• DATA TO EXAMINE
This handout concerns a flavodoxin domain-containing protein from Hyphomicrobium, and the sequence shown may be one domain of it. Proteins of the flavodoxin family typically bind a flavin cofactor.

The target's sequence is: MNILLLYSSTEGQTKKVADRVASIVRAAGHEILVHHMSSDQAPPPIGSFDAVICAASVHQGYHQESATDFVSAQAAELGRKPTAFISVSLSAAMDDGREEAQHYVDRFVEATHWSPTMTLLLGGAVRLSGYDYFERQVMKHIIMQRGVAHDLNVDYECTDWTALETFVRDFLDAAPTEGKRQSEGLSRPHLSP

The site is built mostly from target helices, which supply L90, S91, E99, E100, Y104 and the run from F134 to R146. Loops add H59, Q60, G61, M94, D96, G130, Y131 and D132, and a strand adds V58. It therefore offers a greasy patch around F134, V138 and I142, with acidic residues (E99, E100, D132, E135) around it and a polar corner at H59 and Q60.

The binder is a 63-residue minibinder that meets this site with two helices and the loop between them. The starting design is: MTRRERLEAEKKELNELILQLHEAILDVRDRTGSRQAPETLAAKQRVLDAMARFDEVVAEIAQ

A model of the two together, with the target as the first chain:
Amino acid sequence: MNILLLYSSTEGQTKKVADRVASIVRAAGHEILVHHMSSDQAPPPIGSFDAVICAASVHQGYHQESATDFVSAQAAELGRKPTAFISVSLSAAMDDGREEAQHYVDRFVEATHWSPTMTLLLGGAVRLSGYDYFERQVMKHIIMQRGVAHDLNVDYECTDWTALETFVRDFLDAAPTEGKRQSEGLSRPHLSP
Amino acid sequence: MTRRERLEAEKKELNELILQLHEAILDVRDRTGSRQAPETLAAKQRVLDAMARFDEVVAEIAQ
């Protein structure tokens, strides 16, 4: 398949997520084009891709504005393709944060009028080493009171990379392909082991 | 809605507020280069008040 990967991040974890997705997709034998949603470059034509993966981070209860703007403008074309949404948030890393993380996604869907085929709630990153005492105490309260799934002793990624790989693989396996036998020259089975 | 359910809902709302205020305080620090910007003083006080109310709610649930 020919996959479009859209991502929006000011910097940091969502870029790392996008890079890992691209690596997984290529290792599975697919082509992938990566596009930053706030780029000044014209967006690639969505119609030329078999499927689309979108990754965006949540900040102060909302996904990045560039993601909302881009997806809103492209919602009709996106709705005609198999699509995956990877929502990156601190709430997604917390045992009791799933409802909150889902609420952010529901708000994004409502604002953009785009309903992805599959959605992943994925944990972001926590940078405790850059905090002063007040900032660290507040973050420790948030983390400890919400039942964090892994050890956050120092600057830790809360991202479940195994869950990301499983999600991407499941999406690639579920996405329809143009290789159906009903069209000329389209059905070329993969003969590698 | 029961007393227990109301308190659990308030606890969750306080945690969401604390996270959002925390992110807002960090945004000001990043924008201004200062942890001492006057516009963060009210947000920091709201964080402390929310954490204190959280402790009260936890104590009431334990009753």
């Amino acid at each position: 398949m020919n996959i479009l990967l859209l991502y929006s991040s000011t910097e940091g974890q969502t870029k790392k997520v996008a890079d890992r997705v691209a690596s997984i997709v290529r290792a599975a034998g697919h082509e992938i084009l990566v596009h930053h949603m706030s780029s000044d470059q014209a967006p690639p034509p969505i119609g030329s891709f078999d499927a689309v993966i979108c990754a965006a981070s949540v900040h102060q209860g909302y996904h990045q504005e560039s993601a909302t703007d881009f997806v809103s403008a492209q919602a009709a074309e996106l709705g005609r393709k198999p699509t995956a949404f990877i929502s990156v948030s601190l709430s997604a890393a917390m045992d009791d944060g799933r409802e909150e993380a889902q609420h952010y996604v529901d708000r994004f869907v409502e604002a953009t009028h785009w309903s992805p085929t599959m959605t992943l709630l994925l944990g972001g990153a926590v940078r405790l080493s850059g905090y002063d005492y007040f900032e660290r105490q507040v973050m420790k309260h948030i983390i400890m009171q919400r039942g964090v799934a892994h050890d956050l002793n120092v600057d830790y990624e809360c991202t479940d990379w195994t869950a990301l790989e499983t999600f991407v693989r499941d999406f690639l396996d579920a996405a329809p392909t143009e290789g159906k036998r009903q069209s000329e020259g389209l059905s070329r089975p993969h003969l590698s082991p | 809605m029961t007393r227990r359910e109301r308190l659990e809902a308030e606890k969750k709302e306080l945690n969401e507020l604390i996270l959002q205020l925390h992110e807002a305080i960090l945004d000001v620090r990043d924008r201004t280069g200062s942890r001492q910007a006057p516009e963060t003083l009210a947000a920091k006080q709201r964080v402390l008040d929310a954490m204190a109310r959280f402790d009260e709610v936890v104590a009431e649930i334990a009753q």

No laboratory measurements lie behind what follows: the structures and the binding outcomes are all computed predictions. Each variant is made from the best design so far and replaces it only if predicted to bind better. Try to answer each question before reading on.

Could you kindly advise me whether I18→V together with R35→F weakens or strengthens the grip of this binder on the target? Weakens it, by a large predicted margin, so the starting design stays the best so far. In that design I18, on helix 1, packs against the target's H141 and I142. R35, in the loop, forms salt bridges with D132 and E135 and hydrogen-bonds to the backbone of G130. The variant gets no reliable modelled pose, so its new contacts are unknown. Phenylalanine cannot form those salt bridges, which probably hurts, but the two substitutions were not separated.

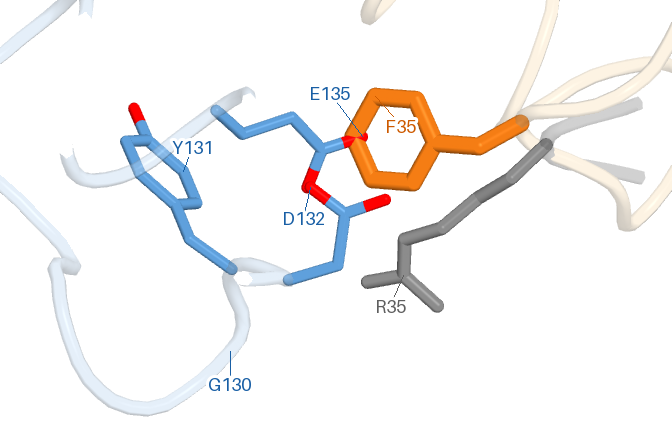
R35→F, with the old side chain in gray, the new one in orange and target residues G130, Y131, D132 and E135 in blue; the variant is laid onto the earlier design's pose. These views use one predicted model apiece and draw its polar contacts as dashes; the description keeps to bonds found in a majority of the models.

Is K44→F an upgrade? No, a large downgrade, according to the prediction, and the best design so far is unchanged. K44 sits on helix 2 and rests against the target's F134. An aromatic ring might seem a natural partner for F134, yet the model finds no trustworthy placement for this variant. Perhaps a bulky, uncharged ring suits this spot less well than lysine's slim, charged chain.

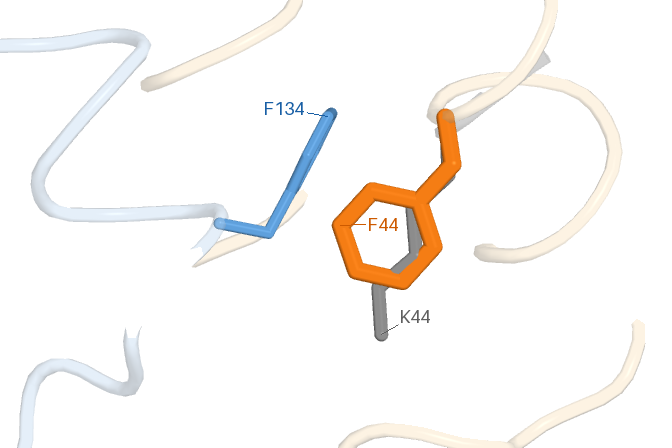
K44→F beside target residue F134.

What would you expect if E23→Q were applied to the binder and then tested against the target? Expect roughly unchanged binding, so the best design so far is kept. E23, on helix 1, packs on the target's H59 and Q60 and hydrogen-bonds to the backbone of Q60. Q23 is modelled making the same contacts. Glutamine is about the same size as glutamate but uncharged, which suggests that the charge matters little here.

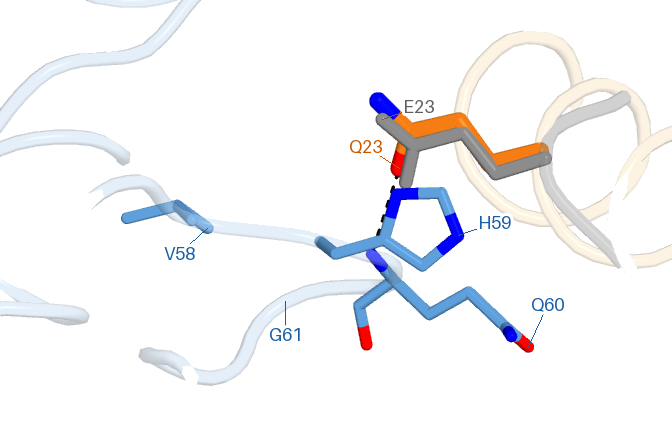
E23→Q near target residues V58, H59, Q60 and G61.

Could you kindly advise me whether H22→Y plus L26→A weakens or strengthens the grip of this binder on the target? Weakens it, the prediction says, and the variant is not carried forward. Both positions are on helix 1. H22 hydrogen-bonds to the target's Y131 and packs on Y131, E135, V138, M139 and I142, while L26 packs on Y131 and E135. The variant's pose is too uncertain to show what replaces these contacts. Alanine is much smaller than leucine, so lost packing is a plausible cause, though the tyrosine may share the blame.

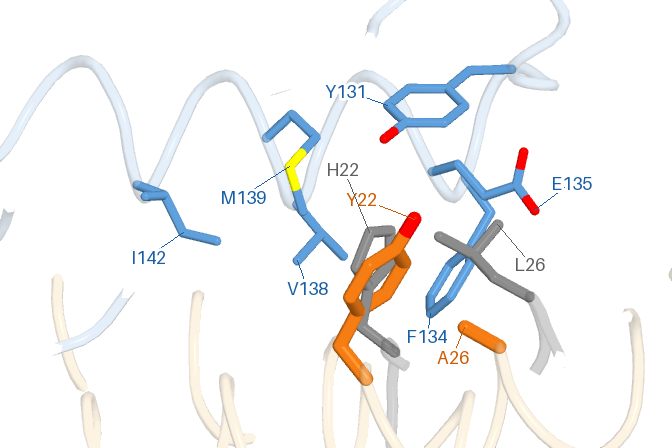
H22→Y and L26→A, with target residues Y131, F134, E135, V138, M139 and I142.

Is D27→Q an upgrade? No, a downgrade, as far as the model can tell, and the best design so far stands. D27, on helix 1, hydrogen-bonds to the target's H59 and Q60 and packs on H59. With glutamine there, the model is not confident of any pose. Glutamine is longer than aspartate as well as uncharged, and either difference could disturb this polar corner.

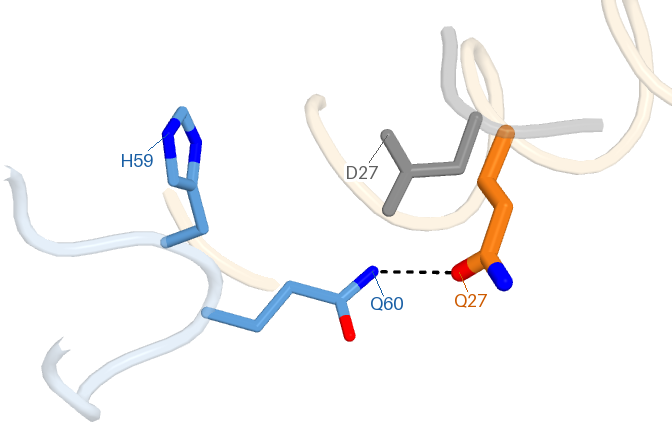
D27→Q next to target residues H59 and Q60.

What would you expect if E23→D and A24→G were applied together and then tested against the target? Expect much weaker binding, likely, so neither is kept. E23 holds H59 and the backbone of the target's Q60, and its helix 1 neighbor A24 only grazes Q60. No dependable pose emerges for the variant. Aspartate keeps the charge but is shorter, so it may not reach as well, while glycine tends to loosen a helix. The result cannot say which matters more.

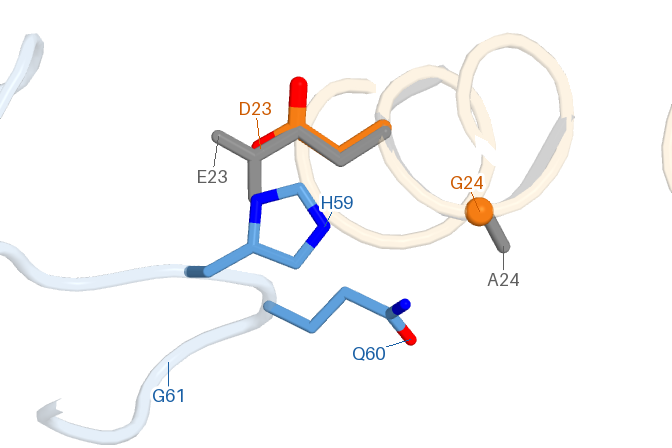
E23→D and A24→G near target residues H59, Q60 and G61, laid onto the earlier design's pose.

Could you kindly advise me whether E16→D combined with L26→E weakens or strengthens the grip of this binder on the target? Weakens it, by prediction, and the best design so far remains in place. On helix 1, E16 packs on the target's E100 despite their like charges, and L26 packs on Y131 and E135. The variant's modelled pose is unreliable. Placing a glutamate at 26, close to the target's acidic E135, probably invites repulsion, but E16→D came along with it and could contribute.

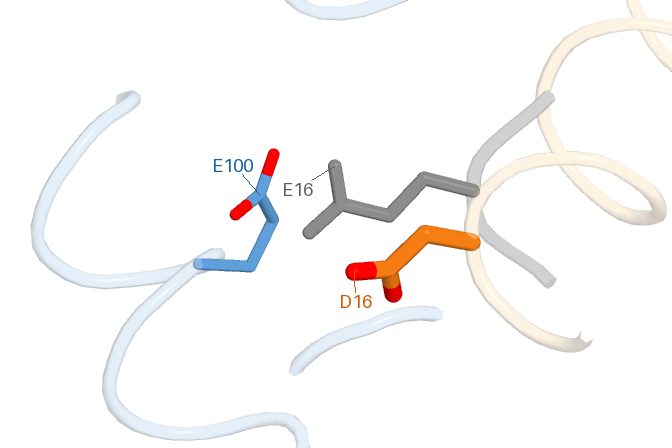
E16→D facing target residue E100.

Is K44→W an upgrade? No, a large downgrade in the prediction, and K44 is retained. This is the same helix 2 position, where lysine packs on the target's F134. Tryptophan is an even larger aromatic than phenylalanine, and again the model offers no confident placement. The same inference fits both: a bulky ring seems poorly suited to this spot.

• ACTIVITY
Starting at the line above that contains "Could you kindly advise me whether H22→Y", transcribe every line exactly through the line that contains "D27→Q next to target residues H59 and Q60.", including that last one, and skip the pictures.

• ANSWER TO THE PROBLEM
Could you kindly advise me whether H22→Y plus L26→A weakens or strengthens the grip of this binder on the target? Weakens it, the prediction says, and the variant is not carried forward. Both positions are on helix 1. H22 hydrogen-bonds to the target's Y131 and packs on Y131, E135, V138, M139 and I142, while L26 packs on Y131 and E135. The variant's pose is too uncertain to show what replaces these contacts. Alanine is much smaller than leucine, so lost packing is a plausible cause, though the tyrosine may share the blame.

H22→Y and L26→A, with target residues Y131, F134, E135, V138, M139 and I142.

Is D27→Q an upgrade? No, a downgrade, as far as the model can tell, and the best design so far stands. D27, on helix 1, hydrogen-bonds to the target's H59 and Q60 and packs on H59. With glutamine there, the model is not confident of any pose. Glutamine is longer than aspartate as well as uncharged, and either difference could disturb this polar corner.

D27→Q next to target residues H59 and Q60.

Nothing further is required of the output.